Terry and I went to a pub down near the wharf in Balmain. You can eat outside there, and hear yourself talk above the acoustic bush band. They have a couple of very heavy people to deal with the drunks and the food is good. Terry seems to eat mainly lettuce, and drink hardly at all; I was manfully doing my share of both when she told me that two of Pat's owners had pulled their dogs out.

‘Hear about the doping did they?' I said.

‘Yes.'

‘I thought that was a close-kept secret'

‘So did I, so did Dad. What does it mean d'you think?'

I ate and drank and thought for a while. ‘Sounds as if the doper spread the word.'

‘That wouldn't make sense.' She took a tiny sip of wine, as if even half a glass would ruin her backhand.

‘It might, if the idea is just to put Pat out of business, not to actually fix races. Does that open up a line of thought?'

‘No.'

‘Well, try this; it could be revenge.'

She almost choked. ‘On Dad? Come on.' Then she saw that I was serious. ‘Revenge', she said slowly. ‘We go in a bit for that on the circuit, but it's not common in real life, is it?'

That's another thing I like about Terry, although she's serious about her tennis she doesn't think it's ‘real life'; she won't go on the gin when it's over. ‘No, it's not common', I said. ‘In fact it's rare. “Maintain your rage” and all that, people can't do it mostly. But it does happen; we'd better ask Pat about his enemies.'

‘I'm sure he hasn't any.'

‘Everyone has.' She didn't like that too much; she doesn't like my suspicious nature or the work I do, really. It's a problem, and we spent the rest of the dinner talking about other things and getting over the bad spot.

Back in Rozelle Pat was still up, working on his books. We went through the tea and coffee ritual again and I asked Pat if he'd made any enemies in the game.

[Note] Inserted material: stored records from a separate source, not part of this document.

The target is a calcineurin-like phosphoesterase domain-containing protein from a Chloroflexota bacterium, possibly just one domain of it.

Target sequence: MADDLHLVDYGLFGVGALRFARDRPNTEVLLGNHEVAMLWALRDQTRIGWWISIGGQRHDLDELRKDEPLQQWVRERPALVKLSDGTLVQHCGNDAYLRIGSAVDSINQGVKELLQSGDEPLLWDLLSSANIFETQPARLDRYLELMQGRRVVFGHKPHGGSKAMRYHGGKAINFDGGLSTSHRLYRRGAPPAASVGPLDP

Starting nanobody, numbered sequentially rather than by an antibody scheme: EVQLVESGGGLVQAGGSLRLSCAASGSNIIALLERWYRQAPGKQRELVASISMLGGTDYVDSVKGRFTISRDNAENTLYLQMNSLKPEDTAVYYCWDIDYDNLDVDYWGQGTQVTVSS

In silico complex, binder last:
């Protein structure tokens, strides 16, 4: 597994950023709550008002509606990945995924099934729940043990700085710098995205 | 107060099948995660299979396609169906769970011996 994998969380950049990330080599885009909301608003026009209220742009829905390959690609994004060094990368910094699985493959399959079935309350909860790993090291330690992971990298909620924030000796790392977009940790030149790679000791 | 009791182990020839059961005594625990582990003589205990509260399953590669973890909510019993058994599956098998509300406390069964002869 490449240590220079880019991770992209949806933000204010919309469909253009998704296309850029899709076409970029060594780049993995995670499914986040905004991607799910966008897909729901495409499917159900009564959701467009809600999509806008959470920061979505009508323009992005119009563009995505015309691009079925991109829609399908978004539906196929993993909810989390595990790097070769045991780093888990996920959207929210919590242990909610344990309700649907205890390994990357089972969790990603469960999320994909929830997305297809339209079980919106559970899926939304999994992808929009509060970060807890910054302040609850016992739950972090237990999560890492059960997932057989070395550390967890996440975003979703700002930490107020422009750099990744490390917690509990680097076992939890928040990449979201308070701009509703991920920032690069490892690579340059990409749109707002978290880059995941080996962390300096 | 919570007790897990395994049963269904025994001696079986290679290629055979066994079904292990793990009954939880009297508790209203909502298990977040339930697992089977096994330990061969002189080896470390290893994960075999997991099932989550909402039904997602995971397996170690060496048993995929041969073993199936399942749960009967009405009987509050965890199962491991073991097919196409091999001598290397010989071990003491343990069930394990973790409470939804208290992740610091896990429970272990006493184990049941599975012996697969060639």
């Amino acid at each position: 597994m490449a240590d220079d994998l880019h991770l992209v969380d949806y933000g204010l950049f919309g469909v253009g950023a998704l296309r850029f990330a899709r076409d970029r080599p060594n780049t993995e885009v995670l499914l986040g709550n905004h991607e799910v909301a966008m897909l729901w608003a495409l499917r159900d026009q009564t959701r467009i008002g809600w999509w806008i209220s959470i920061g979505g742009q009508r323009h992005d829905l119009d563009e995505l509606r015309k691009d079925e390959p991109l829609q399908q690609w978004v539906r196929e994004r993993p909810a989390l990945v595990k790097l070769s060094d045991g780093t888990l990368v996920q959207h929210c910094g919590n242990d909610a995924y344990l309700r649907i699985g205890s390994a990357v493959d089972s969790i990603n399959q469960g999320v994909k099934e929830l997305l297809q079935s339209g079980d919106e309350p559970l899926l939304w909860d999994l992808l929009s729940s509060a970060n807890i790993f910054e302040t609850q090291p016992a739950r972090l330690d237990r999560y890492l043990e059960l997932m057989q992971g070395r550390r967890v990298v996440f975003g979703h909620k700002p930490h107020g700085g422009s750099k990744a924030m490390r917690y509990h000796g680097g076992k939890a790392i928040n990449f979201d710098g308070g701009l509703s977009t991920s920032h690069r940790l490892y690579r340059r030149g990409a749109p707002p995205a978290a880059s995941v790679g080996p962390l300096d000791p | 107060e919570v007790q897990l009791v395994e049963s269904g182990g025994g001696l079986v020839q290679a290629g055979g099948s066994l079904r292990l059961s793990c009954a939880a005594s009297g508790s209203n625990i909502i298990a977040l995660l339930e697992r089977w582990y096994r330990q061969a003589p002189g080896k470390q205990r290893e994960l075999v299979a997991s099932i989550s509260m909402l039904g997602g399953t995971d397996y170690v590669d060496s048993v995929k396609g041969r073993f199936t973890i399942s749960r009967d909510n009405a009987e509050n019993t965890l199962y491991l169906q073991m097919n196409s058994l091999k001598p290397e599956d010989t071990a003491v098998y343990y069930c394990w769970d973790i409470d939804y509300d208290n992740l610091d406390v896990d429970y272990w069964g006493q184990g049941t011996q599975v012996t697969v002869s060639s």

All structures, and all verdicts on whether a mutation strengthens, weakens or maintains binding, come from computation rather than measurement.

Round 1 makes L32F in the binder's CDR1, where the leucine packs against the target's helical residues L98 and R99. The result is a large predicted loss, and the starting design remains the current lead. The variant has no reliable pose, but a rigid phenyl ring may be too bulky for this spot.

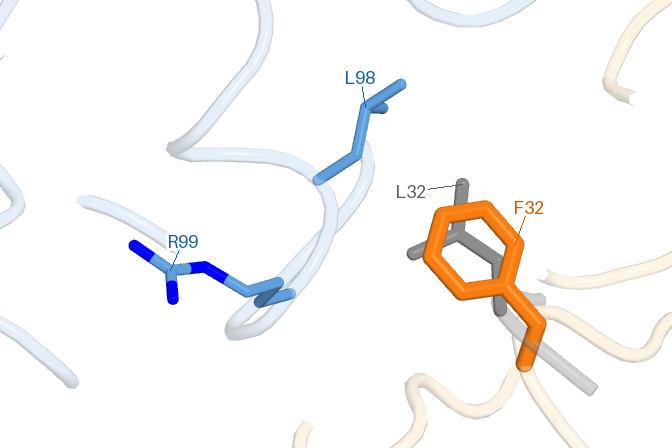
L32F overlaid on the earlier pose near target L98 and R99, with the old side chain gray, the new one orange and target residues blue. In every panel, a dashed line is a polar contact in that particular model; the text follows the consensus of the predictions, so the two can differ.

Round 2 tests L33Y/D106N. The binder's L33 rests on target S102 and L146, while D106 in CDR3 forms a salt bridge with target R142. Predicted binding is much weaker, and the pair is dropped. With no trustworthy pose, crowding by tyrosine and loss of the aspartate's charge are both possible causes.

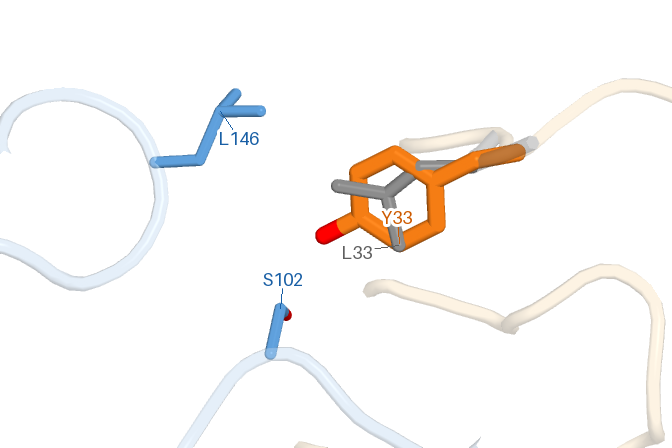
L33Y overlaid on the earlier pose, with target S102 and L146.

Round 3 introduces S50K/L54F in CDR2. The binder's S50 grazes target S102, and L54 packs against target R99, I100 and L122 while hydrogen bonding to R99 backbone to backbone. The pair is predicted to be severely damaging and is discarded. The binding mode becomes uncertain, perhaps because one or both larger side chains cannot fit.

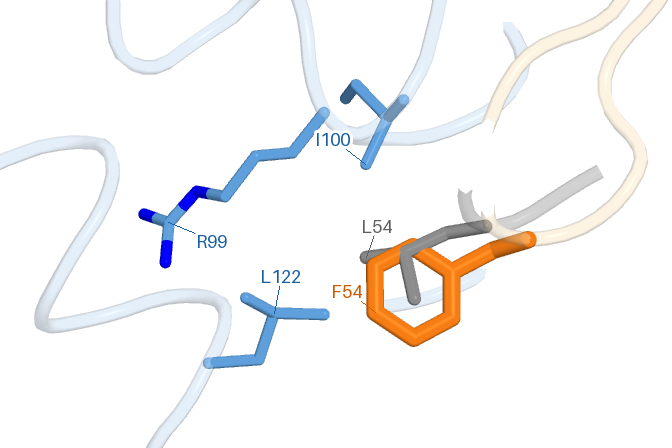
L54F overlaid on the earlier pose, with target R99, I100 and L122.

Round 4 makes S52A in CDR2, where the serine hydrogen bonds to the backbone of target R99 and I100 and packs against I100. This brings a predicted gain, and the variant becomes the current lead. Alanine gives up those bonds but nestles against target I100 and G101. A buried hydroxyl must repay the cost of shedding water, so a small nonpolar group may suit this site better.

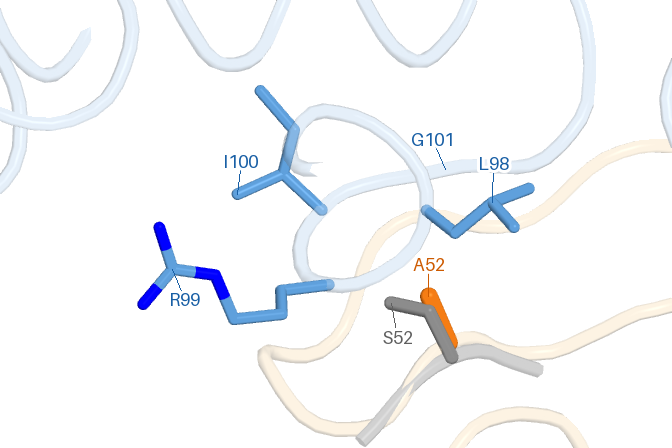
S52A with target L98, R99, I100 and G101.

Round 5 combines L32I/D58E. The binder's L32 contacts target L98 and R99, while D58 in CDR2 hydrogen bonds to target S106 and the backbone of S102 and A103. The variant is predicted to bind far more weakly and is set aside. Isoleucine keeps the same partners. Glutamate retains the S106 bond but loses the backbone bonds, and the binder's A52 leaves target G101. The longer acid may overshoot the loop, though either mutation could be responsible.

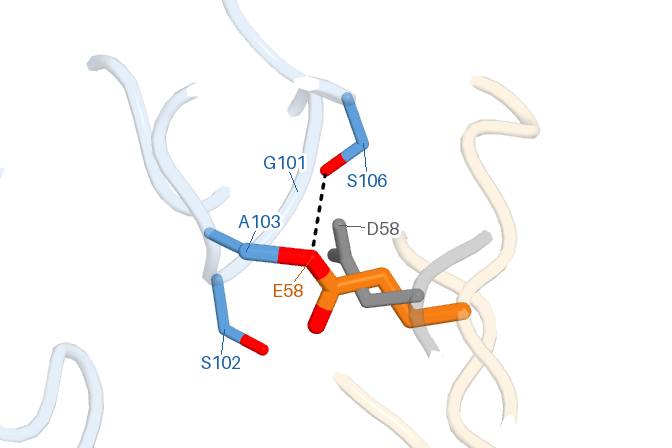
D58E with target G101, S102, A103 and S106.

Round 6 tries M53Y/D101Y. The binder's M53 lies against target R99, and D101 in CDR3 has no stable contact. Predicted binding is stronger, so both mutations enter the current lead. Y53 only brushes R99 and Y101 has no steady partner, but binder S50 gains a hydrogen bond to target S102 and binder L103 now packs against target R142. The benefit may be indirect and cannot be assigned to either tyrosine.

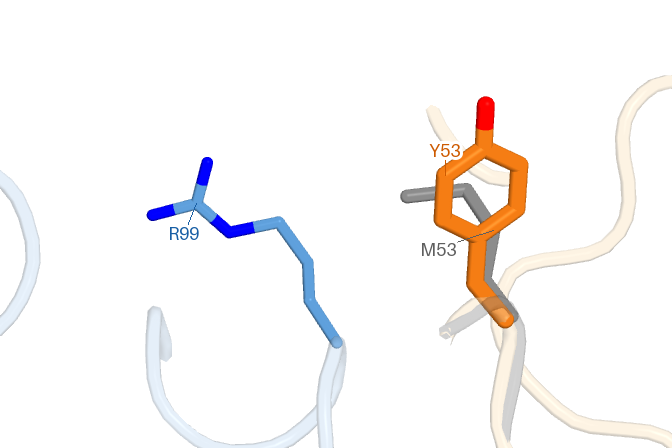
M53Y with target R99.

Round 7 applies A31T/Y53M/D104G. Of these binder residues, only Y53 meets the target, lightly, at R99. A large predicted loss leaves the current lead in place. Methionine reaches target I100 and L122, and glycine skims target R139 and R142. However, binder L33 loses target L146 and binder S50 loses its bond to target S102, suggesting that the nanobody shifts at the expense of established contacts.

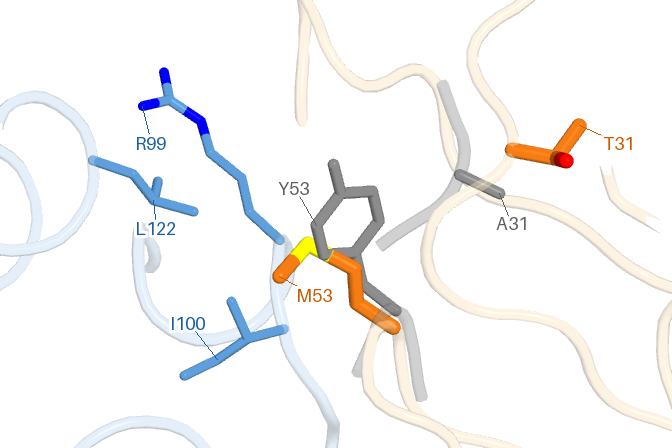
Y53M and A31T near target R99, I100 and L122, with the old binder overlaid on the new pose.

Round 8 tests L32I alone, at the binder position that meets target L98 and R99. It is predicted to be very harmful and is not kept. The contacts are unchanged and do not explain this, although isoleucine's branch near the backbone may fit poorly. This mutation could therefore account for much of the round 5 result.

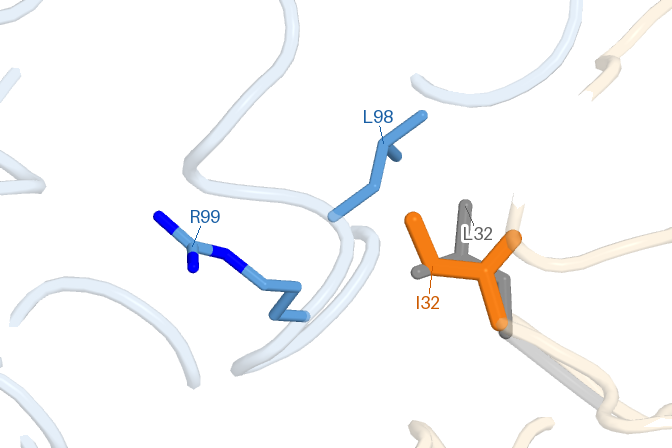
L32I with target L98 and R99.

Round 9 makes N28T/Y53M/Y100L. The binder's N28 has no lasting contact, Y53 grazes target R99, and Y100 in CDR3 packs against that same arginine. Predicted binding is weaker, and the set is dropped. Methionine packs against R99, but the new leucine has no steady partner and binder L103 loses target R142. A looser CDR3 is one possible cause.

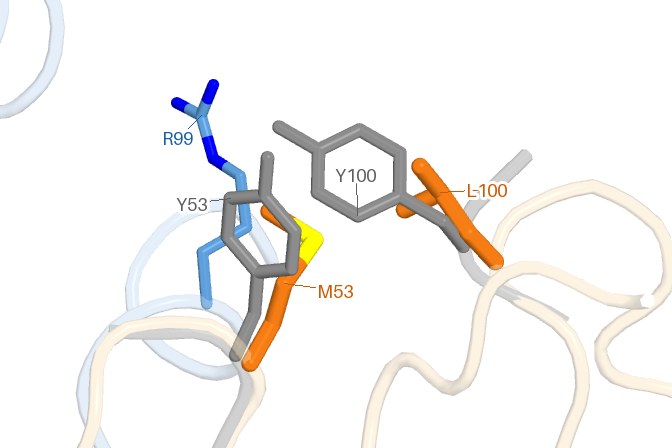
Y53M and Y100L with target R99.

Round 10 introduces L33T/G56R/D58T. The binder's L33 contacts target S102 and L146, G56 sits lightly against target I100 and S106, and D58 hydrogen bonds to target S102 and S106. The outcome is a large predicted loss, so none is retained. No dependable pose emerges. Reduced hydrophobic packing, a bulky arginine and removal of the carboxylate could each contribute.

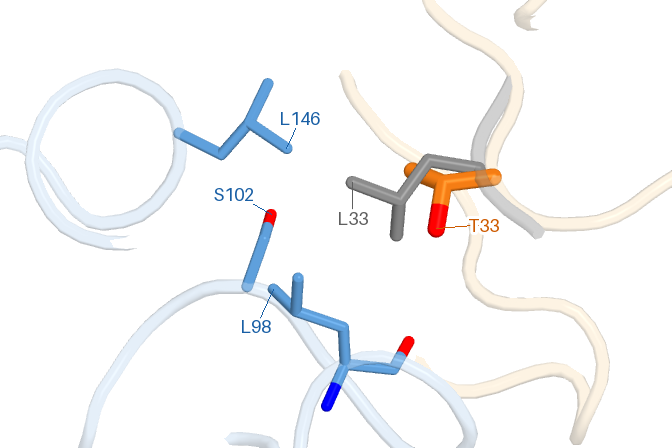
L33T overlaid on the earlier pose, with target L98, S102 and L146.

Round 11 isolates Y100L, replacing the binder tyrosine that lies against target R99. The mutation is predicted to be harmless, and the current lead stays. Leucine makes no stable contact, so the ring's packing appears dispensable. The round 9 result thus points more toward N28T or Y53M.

‘Few', he said. I glanced up at Terry.

‘Any that'd want to put you out of business?'

He blew smoke and deliberated. ‘Only one I reckon. Bloke was a vet and I gave evidence against him for doping. He didn't like it, and said he'd get me.'

‘Why didn't you tell me about him?'

‘Couldn't be him, mate. He's in gaol; he went to Queensland, got mixed up in something, and I heard he got ten years.'

‘When was this?'

‘Oh, four, five years ago.'

‘He could be out, Pat', I said.

Terry and I went back to her flat at Rushcutters Bay, near the White City courts, and she acknowledged that I could be on to something. We left it there and went to bed; it hurt a bit, what with the bruises and all, but it didn't hurt enough to stop us. The ex-vet's name was Leslie Victor Mahony, and it took me two phone calls and half an hour to find out that he'd been released from gaol in Brisbane three months back having served four and a half years of a ten year sentence for embezzlement and fraud. I spent the next two days confirming that Mahony had come to Sydney and failing to locate him. There was a definite feeling that Doc Mahony was in town, but no-one knew where, or they weren't saying.

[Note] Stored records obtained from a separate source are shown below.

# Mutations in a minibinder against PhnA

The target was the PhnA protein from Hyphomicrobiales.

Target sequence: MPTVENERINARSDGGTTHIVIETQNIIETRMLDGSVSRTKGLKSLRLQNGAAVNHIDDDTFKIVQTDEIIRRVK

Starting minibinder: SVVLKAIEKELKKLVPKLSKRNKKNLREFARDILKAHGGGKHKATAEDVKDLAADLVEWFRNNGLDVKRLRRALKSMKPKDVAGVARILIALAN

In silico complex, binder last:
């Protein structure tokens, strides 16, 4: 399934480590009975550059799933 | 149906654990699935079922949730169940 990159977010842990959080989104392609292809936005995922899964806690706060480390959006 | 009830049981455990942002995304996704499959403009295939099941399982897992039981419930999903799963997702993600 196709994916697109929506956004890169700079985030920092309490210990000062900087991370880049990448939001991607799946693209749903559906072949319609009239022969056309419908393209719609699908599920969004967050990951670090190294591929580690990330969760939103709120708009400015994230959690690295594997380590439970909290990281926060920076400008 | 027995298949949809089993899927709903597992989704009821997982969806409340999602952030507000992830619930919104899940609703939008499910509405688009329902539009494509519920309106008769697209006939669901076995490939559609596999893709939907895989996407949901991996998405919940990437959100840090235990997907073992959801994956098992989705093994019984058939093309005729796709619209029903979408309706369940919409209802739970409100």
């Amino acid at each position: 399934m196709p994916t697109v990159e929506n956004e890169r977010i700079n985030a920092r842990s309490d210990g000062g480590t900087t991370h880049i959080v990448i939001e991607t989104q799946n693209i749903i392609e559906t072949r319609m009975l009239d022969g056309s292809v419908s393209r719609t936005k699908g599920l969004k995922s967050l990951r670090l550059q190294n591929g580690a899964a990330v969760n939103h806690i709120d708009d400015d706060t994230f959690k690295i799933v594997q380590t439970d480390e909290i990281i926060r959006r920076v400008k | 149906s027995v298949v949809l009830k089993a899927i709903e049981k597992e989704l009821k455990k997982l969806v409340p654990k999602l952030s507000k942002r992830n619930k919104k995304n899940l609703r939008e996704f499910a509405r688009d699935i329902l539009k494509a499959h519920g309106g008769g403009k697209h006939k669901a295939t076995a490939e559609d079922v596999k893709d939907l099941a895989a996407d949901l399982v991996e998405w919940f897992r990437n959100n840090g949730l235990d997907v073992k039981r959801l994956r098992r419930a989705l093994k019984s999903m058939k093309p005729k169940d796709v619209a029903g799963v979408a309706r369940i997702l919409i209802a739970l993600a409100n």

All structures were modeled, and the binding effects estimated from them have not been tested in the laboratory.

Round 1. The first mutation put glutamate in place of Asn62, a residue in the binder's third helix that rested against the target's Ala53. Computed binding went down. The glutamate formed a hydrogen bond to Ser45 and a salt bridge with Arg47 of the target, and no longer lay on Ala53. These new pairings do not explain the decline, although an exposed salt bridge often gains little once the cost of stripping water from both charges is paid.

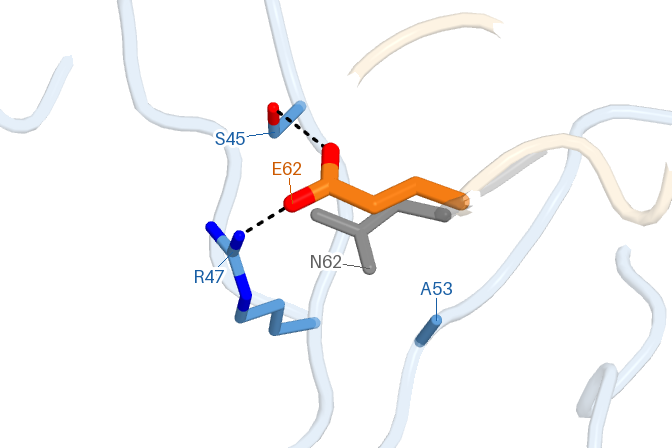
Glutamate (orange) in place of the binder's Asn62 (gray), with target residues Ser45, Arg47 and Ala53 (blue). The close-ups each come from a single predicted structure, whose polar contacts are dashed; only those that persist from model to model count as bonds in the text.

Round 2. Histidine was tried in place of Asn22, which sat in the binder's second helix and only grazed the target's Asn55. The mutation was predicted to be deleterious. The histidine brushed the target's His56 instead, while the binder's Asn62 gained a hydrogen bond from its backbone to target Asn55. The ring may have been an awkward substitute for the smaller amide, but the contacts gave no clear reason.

At the end of the second day I was dispirited. Terry was playing an exhibition match but I didn't feel like going, and I didn't feel like reporting my lack of progress to her afterwards. The case was turning into a fair bitch and, weakling that I am, I got drunk. I started on beer when I got home, went on to wine with my meal and on to whisky after that. I woke up with a mouth like a kangaroo pouch. I stood under the shower for fifteen minutes, telling myself how not smoking reduced hangovers. All that did was make me wish I had a cigarette.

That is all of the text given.